Limit Cycles in Opinion Dynamic Networks with Competing Stubborn Agents
Published:
Recommended citation: Moser, C., & Smaldino, P.E. (2025). Limit Cycles in Opinion Dynamic Networks with Competing Stubborn Agents. https://osf.io/preprints/socarxiv/nqbdt_v1
The Counter-Optimal Stubborn Agent Placement (COSAP) problem concerns how competing agents attempt to position themselves within a network to maximize their influence over collective opinion dynamics. While prior work has primarily examined optimal placements in static or one-shot contexts, less is known about how opposing agents dynamically adjust their strategies in competitive environments. In this study, we model COSAP systems as a competitive diffusion process where two stubborn agents seek to influence a population through iterated network positioning. Simulations across networks of varying structure reveal that while agents generally race to occupy the most central node, networks with short path lengths create conditions in which neither agent can maintain an uncontested advantage. Instead, agents engage in adaptive cycles, repeatedly shifting positions in response to one other.

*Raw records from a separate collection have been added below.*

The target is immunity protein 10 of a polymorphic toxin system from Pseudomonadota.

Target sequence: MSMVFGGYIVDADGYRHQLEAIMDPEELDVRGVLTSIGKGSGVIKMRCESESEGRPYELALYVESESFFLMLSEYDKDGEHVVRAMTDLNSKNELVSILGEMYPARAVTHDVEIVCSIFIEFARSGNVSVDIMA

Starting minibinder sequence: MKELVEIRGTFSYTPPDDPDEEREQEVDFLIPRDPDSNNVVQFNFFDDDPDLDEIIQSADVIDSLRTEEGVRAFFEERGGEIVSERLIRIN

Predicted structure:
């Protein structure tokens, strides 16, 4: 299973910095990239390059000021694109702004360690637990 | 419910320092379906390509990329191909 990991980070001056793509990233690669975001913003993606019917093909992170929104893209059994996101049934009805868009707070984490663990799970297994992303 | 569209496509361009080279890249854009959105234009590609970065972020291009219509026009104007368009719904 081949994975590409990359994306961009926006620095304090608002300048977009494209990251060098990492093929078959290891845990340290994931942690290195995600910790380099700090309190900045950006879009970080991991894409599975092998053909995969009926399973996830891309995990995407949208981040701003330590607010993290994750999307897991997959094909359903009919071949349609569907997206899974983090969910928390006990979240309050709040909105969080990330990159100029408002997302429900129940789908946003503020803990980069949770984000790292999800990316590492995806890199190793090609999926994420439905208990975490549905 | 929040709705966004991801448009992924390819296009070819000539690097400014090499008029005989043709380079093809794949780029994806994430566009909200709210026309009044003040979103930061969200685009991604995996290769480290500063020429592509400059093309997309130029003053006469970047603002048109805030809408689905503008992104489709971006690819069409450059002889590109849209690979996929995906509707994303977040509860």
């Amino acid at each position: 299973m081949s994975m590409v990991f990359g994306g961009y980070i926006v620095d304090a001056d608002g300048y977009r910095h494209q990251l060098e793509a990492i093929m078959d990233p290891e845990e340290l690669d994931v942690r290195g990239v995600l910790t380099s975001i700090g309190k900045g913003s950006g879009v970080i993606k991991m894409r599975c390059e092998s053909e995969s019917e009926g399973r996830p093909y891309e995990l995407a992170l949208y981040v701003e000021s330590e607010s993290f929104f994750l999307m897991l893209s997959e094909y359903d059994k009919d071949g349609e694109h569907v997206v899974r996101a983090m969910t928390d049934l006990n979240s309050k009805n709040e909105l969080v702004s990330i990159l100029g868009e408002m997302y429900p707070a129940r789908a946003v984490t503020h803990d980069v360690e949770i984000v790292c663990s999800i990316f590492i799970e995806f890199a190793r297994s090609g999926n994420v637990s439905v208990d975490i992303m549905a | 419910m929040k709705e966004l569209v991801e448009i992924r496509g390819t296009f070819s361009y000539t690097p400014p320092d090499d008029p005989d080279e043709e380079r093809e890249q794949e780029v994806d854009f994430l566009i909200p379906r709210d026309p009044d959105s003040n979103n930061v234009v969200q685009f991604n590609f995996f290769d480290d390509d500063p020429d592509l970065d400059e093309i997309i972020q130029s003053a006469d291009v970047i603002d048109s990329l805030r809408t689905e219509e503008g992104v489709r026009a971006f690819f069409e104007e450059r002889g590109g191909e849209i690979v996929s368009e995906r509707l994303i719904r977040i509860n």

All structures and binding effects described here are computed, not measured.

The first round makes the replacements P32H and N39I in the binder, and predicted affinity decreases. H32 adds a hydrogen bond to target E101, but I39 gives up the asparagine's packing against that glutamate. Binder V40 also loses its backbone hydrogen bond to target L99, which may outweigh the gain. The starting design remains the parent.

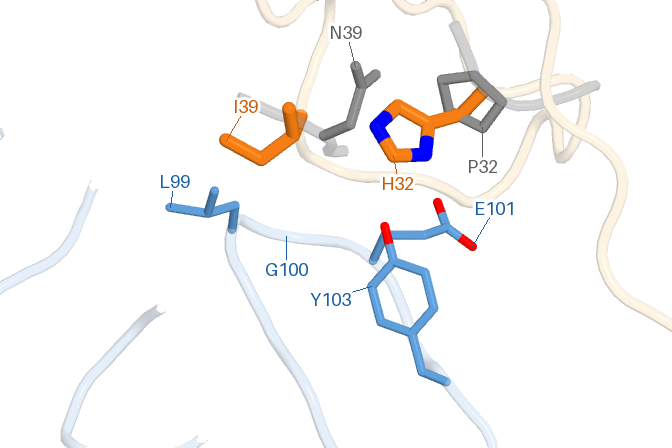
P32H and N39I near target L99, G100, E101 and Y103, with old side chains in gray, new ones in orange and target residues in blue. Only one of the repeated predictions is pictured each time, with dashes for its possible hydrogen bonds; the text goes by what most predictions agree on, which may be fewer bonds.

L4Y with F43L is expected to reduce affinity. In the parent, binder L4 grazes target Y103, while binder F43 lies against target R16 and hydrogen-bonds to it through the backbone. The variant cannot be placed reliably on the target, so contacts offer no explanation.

These limit cycles vary in length and complexity depending on global network properties, with highly connected networks supporting persistent cycling and longer cycles, whereas networks with longer path lengths cause cycles to collapse into fixed points. These results underscore the importance of network structure in shaping influence dynamics and suggest that efforts to counter misinformation or manipulate opinion may grow more difficult in an increasingly connected world.